◆ Data under study:
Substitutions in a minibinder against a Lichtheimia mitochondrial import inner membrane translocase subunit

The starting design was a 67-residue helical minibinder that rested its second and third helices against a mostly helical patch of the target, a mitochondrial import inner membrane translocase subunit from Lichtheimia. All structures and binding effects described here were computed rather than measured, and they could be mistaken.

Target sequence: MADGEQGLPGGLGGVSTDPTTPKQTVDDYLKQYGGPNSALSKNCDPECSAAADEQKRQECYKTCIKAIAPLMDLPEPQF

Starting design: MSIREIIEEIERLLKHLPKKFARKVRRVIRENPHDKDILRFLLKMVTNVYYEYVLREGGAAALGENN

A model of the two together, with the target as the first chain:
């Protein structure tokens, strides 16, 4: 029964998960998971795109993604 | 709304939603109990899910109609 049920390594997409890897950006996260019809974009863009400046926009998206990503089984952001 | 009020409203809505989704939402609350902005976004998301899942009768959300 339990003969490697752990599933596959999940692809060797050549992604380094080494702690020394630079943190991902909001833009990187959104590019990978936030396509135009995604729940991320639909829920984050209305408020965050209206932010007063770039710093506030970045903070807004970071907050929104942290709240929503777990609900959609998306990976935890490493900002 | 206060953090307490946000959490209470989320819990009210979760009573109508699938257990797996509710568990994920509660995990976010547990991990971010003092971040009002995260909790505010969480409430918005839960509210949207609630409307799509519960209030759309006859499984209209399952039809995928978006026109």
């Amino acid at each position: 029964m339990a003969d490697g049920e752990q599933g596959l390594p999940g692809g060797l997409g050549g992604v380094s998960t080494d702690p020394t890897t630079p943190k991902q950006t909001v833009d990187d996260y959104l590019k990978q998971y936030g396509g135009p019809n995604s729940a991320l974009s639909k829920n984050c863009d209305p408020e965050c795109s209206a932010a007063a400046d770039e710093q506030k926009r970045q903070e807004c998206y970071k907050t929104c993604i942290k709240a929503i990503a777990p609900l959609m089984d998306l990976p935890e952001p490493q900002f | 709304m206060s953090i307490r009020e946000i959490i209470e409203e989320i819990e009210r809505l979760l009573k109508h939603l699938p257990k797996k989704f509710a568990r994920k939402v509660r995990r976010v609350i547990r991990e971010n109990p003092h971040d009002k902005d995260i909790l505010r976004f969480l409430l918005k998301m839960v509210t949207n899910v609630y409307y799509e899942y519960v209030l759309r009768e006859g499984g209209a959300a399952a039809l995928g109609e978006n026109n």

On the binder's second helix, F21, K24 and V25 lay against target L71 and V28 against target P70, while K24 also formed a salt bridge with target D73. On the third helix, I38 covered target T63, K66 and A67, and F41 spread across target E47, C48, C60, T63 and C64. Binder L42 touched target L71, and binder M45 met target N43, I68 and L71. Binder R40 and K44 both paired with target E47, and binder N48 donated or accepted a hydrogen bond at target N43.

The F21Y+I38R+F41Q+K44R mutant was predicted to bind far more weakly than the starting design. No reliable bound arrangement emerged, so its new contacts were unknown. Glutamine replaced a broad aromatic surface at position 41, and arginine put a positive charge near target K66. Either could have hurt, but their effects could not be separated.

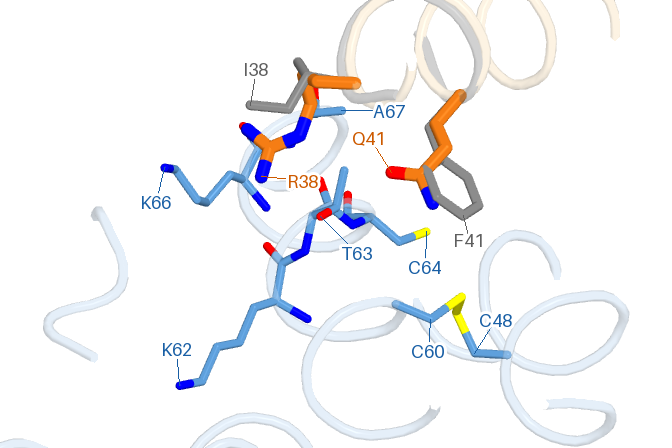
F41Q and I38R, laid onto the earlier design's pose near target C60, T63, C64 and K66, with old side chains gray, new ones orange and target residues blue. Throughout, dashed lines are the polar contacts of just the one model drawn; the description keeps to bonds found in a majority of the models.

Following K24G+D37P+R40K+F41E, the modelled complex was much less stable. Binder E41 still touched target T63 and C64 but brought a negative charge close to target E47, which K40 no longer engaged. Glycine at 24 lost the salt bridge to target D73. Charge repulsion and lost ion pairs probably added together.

◆ What to produce: Starting with the line that contains "F41Q and I38R, laid", print every line through the end of the entries above exactly as written, both boundary lines included, and nothing else.

◆ Answer:
F41Q and I38R, laid onto the earlier design's pose near target C60, T63, C64 and K66, with old side chains gray, new ones orange and target residues blue. Throughout, dashed lines are the polar contacts of just the one model drawn; the description keeps to bonds found in a majority of the models.

Following K24G+D37P+R40K+F41E, the modelled complex was much less stable. Binder E41 still touched target T63 and C64 but brought a negative charge close to target E47, which K40 no longer engaged. Glycine at 24 lost the salt bridge to target D73. Charge repulsion and lost ion pairs probably added together.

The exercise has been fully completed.